“Kayıplar konusunda sürecin hızlandırılması için ivedi önlemler gerekiyor...” (2)

Sevgül Uludağ

Birleşmiş Milletler Zorla veya İstem Dışı Kayıp Edilmelere İlişkin Çalışma Grubu’nun Kıbrıs’la ilgili raporu yayımlandı...

Birleşmiş Milletler’in Cenevre’deki İnsan Hakları Konseyi’nin 51nci Oturumu’na sunulan raporda, Kıbrıs’taki “kayıplar” konusu değerlendiriliyor, grubun 5 ile 12 Nisan 2022 tarihleri arasında Kıbrıs’a gerçekleştirdiği sekiz günlük ziyarette elde ettiği bilgiler paylaşılıyor ve değerlendirmelerde bulunuluyor.

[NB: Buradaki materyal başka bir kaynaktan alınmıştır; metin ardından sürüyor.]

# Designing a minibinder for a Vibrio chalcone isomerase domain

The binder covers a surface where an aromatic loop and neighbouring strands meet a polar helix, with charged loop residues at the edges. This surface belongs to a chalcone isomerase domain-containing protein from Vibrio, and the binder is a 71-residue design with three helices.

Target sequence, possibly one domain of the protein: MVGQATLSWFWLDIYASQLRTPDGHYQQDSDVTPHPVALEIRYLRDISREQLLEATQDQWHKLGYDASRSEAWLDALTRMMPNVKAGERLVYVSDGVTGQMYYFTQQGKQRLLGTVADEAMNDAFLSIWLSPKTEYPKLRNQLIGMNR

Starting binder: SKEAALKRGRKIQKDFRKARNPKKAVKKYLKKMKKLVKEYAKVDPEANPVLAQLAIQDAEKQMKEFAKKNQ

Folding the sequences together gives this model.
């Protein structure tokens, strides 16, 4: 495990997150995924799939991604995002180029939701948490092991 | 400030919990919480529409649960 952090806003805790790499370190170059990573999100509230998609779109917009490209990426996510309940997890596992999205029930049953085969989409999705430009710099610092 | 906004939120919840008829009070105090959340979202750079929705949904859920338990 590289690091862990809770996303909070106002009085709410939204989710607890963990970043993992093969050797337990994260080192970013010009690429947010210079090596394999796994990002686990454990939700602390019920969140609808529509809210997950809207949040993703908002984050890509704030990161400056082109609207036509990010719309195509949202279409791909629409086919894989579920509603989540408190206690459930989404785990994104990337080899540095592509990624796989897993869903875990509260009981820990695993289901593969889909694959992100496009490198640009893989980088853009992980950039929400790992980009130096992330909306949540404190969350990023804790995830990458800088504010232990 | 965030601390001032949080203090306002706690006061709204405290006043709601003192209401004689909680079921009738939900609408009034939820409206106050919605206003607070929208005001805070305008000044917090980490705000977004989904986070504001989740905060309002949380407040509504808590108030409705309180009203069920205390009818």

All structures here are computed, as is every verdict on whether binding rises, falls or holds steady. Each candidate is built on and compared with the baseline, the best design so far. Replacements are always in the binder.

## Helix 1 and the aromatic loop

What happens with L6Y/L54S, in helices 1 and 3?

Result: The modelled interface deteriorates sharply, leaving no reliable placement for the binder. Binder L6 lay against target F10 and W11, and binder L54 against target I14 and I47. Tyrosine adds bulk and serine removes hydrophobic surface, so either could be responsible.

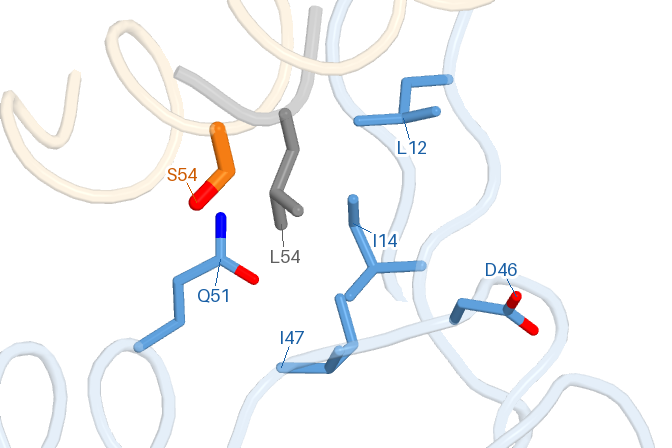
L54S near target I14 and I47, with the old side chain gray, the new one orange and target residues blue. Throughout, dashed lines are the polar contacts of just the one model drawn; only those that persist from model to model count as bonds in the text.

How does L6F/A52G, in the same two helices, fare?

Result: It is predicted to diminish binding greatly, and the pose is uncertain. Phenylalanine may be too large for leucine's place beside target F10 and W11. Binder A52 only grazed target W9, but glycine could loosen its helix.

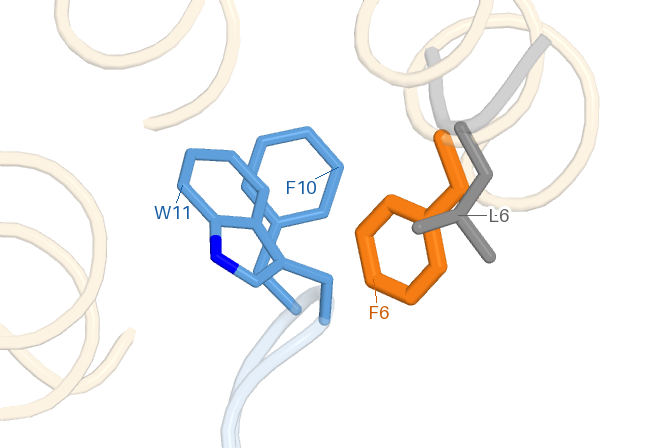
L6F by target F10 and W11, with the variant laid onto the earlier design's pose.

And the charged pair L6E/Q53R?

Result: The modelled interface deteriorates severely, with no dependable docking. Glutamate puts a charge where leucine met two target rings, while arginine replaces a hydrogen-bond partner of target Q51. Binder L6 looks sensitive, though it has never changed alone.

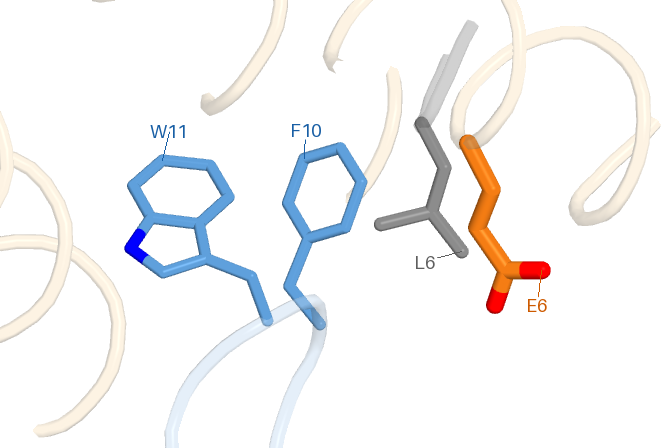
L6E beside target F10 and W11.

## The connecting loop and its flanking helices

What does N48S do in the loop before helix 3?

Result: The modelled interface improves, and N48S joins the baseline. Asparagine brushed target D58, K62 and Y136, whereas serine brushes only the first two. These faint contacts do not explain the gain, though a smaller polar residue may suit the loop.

7 Eylül 2022 tarihli raporu, okurlarımız için özetle derleyip Türkçeleştirdik. Bunu yaparken, Çalışma Grubu’nun “kayıplar”ın yanısıra “mülteciler/iltica” konularındaki gözlemlerinin çevirisini yapmayıp, yalnızca “kayıplar” konusunda yazdıklarını özetle Türkçeleştirdik. Raporda özetle ve devamla şöyle deniliyor:

***  Kayıp şahısların kalıntılarının ailelerine iadesi ve bunu izleyen cenazelere gelince, Çalışma Grubumuz, her iki toplumdan bazı kayıp yakınlarına yönelik baskılara ilişkin kaygı verici raporlar almıştır. Çalışma Grubu, tüm ilgili görevlilerin kayıp şahısların yakınlarını koruma görevlerini hatırlatır ve onların herhangi bir baskı, taciz ya da tehditlerden korunmaları gerektiğinin altını çizer. Yetkililer, kayıp yakınlarının onurlu biçimde, güvenli ve uygun bir atmosferde, müdahale olmaksızın, tehdit, baskı ya da herhangi bir biçimde kovuşturma korkusu olmaksızın cenazelerini yapabilmelerini sağlamalıdırlar.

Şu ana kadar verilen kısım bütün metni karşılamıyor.